The National Institute for Health and Clinical Excellence (NICE) issued full guidance to the NHS in England, Wales, Scotland and Northern Ireland on transobturator foramen procedures for stress incontinence in January 2005.
This guidance has been withdrawn as the use of this procedure is now covered in the Clinical Guideline on Urinary incontinence: The management of urinary incontinence in women, (www.nice.org.uk/cg40). NICE has no plans to carry out further assessment of this procedure under the Interventional Procedures Programme.
Stress urinary incontinence is the involuntary leakage of urine during exercise or movements such as coughing, sneezing and laughing. It is usually caused by weak or damaged muscles and connective tissues in the pelvic floor, compromising urethral support, or by weakness of the urethral sphincter itself.
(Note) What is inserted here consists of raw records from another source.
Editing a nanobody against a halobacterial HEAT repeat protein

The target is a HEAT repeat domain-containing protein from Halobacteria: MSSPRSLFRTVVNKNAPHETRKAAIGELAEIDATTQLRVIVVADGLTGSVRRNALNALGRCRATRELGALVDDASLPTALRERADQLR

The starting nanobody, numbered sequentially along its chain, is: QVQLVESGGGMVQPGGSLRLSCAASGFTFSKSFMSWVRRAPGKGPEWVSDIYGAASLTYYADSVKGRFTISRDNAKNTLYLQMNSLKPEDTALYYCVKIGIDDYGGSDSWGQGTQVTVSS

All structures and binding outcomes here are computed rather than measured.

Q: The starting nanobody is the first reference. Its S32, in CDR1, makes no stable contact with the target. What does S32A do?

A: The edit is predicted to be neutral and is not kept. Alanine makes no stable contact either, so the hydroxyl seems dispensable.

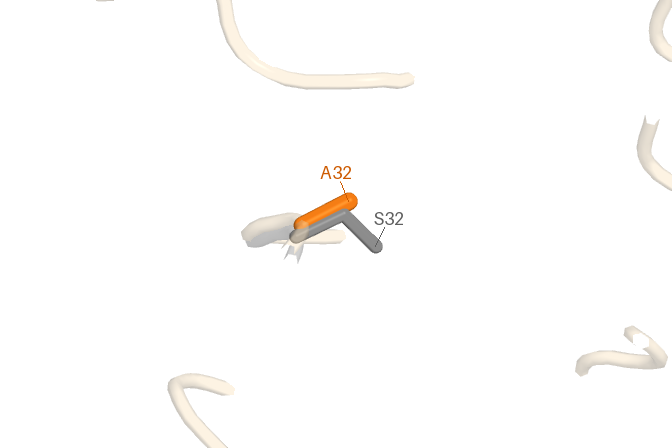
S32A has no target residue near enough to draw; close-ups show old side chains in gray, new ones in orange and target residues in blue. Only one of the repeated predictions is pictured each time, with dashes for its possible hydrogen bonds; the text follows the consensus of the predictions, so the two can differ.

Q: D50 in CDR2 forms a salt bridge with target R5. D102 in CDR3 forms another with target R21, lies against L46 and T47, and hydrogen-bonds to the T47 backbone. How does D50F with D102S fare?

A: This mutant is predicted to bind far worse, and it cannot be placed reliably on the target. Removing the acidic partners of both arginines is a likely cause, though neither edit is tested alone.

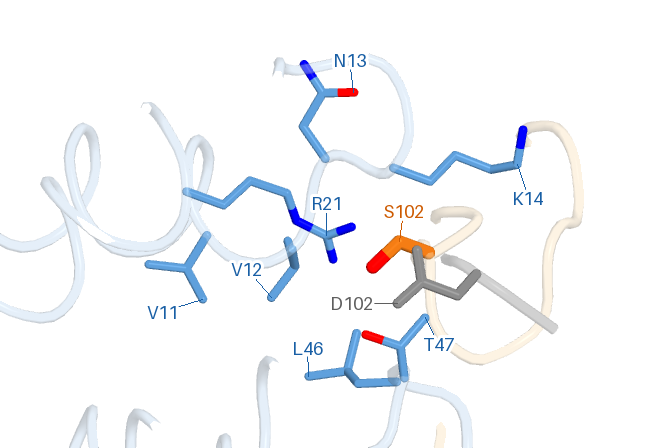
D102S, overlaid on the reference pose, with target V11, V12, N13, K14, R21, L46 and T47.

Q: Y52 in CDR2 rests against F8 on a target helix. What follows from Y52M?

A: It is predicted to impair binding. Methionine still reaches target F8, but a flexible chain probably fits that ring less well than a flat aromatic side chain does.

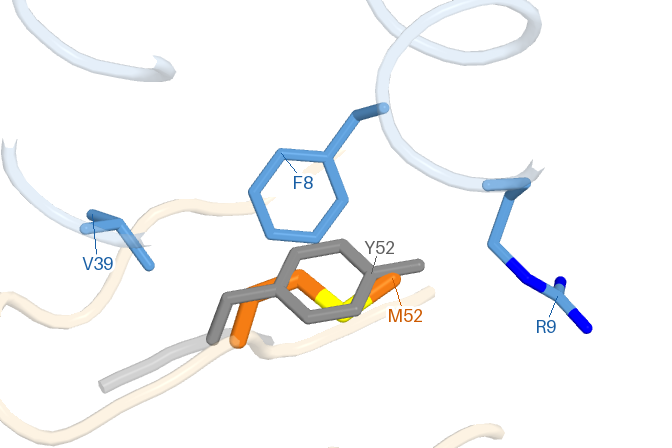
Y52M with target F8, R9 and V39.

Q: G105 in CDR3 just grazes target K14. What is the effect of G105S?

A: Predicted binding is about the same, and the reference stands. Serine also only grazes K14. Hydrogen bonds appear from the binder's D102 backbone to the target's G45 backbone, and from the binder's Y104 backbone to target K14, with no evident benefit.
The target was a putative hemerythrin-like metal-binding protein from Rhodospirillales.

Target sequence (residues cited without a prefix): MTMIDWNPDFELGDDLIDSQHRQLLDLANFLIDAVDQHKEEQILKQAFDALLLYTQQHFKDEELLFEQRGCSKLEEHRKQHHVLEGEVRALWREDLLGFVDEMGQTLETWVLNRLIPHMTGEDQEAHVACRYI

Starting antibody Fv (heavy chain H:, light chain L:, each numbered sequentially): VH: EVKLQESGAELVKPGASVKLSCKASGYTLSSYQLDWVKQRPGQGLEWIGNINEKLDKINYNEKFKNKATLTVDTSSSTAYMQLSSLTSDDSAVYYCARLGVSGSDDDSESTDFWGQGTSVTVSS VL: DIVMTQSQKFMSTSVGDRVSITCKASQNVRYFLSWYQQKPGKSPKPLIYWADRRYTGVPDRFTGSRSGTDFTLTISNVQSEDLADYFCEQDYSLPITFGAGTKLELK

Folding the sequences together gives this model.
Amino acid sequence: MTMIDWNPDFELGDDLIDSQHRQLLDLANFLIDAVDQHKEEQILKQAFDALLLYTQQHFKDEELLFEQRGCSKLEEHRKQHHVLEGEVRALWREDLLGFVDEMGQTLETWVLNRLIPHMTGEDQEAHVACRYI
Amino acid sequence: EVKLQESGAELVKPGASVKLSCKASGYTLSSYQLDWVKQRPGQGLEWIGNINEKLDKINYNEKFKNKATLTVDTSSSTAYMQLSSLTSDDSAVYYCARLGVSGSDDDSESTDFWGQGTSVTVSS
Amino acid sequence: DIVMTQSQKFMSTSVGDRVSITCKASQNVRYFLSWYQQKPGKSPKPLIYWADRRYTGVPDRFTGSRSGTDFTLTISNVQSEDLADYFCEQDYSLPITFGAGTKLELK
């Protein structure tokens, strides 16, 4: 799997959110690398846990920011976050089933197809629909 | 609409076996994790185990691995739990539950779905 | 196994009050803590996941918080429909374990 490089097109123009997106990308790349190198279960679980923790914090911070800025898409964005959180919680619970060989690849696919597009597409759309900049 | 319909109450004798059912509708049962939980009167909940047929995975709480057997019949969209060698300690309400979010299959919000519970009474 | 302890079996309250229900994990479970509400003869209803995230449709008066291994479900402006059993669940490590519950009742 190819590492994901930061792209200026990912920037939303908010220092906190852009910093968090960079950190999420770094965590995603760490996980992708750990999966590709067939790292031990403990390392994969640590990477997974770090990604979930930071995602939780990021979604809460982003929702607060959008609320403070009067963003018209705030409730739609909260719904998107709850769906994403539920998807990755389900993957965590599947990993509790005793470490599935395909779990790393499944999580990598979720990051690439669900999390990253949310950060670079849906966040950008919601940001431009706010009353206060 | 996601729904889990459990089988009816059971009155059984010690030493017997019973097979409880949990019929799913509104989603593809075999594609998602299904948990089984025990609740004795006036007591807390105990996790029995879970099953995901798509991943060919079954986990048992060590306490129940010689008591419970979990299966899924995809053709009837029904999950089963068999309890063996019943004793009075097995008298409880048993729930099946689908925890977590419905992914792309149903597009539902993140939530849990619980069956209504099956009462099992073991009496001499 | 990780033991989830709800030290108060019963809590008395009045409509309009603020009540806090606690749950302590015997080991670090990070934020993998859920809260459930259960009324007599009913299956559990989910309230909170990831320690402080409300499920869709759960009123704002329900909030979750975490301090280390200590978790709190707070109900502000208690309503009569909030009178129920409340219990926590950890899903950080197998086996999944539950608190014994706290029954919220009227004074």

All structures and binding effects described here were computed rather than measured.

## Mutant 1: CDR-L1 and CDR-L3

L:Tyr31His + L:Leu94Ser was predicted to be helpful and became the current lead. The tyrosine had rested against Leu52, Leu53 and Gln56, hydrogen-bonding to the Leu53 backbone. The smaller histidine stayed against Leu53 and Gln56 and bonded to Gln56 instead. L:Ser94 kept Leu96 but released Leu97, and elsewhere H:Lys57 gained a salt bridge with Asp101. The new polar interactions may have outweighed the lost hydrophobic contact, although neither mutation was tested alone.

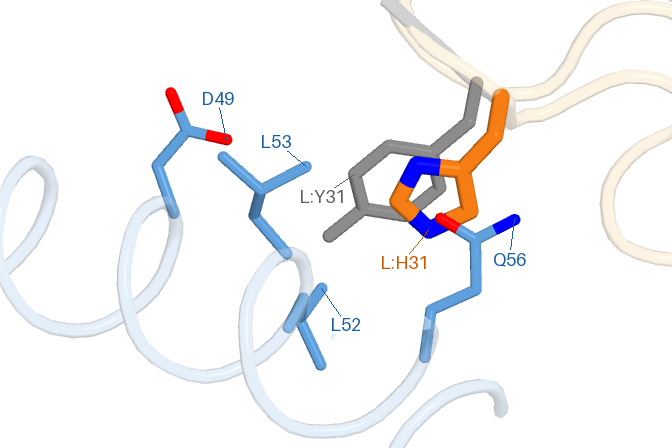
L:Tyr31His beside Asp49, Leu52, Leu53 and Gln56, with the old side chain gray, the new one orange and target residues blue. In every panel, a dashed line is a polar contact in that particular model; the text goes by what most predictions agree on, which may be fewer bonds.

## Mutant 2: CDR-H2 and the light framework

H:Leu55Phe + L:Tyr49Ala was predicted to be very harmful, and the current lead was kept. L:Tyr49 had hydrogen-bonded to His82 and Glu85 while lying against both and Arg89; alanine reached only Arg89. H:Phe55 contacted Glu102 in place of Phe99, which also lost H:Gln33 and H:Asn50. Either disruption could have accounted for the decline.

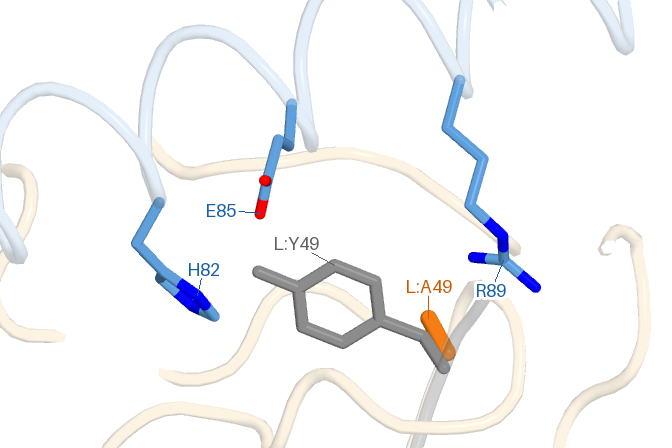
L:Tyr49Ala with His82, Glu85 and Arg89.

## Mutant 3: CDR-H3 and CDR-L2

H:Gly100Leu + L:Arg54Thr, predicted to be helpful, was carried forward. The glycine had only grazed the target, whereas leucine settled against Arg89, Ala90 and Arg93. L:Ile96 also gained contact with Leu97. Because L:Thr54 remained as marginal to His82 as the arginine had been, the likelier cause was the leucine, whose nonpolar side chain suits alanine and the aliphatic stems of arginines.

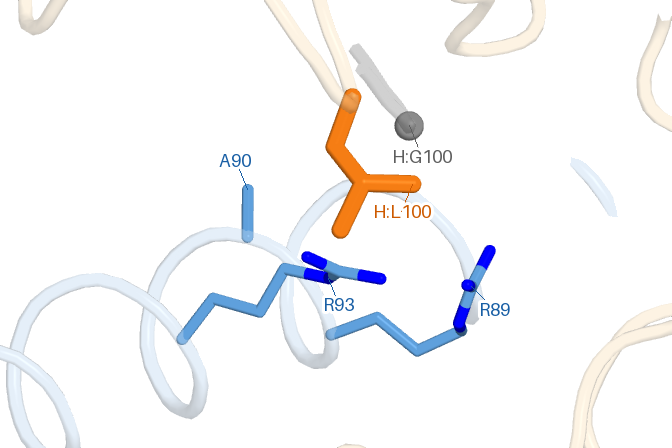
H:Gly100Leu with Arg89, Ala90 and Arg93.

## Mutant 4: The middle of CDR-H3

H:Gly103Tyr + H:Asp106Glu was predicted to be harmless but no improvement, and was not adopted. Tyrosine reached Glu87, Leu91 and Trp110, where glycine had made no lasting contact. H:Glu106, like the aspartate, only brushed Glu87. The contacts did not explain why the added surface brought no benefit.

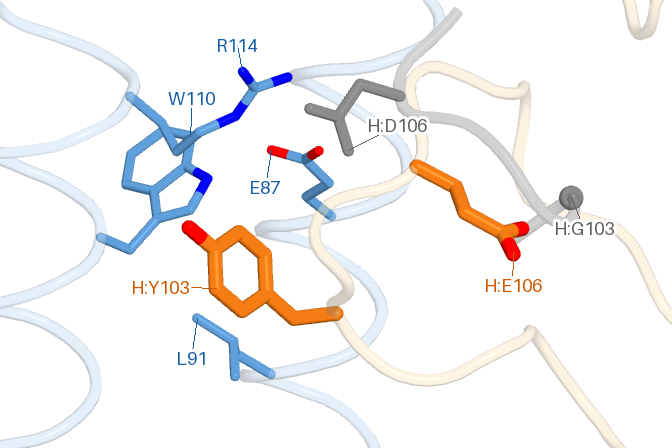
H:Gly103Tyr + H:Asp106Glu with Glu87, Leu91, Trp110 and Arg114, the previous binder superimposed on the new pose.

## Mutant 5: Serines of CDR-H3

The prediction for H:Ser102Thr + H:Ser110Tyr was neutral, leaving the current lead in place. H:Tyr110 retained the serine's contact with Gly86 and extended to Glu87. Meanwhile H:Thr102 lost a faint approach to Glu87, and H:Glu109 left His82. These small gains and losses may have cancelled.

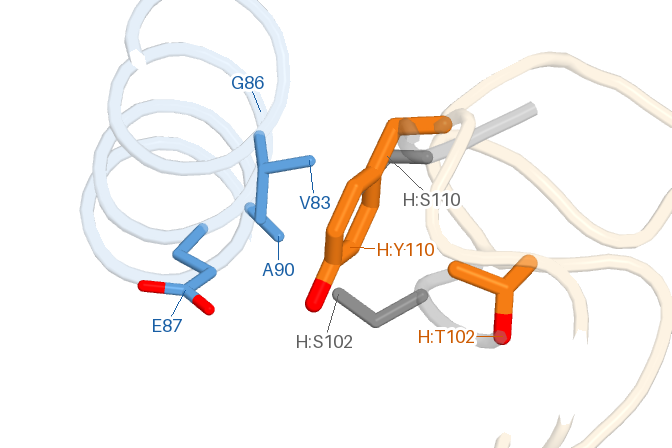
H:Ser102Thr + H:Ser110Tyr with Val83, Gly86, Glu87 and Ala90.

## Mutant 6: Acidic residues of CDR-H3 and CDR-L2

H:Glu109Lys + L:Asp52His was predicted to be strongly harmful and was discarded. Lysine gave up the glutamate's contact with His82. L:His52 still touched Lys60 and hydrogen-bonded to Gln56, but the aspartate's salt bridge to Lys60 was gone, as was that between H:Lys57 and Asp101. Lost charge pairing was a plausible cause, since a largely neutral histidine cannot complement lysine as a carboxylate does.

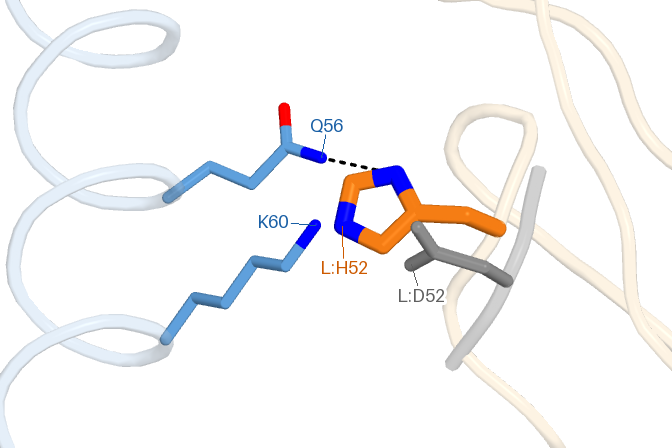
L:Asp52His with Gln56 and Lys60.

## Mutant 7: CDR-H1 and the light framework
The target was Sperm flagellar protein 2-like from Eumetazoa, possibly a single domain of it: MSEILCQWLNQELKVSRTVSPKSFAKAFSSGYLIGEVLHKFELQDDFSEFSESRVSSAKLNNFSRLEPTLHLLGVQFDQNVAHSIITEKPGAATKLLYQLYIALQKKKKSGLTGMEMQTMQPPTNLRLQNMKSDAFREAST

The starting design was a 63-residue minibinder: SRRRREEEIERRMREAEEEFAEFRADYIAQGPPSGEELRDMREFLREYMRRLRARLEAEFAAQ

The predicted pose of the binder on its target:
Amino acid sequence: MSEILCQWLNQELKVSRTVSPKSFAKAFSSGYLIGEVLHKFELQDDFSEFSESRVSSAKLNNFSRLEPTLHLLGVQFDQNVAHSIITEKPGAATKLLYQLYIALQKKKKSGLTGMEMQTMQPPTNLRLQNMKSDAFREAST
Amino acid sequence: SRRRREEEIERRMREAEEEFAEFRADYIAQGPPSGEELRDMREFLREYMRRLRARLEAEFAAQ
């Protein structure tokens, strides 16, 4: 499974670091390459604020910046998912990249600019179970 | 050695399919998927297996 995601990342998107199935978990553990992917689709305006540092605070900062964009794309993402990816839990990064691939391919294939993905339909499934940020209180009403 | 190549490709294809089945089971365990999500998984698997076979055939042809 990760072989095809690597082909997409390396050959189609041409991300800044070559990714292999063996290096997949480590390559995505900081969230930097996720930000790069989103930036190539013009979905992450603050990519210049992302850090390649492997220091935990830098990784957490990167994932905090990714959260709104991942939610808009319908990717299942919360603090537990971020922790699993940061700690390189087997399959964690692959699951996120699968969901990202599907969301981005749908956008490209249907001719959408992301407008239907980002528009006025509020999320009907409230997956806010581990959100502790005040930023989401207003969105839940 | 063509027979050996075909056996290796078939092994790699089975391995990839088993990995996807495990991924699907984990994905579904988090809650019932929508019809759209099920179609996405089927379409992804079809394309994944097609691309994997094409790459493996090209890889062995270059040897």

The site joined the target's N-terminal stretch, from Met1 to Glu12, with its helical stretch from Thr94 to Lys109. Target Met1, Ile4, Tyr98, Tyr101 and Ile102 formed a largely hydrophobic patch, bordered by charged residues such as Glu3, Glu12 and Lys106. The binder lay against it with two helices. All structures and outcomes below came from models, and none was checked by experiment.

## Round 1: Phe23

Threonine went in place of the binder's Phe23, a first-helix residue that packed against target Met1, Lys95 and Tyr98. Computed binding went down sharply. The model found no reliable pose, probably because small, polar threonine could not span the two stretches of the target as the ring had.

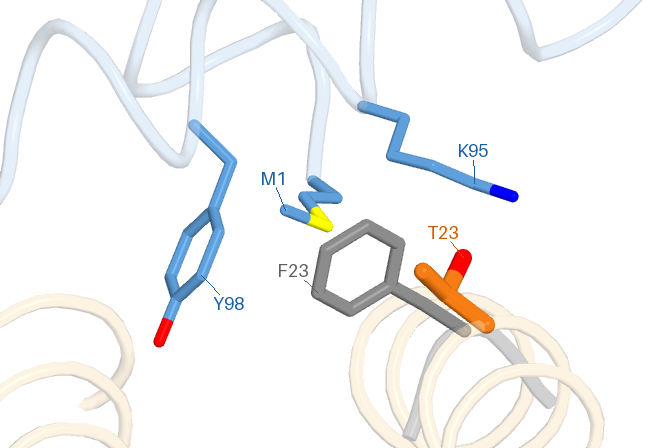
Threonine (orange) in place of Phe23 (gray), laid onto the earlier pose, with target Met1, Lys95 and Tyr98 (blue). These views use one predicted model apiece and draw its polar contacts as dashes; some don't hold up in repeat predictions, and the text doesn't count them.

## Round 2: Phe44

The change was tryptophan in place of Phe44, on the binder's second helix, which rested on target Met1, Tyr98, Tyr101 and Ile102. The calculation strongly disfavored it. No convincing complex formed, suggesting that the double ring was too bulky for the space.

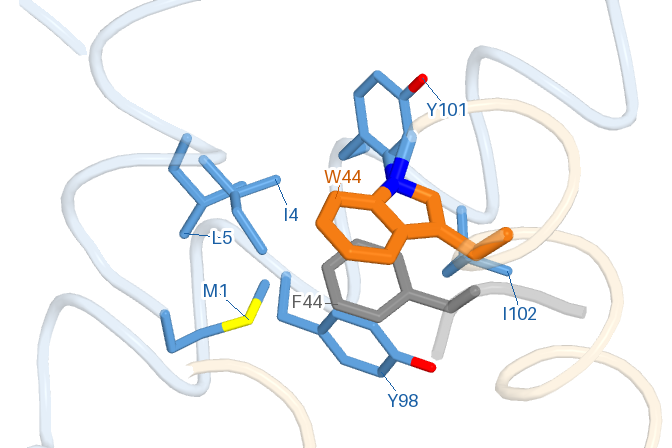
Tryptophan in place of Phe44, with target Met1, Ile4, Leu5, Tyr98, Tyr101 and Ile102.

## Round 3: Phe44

Typically, first-line treatment is conservative and includes pelvic floor muscle training, electrical stimulation, biofeedback and mechanical devices (urethral plugs and inserts). If the condition does not improve, surgical alternatives in women may include colposuspension, tension-free vaginal tape (TVT), traditional suburethral slings, and injectable agents. Of these four types of operation, colposuspension and TVT are currently the most common.
Transobturator tape is similar to TVT, but a different technique is used to insert the tape.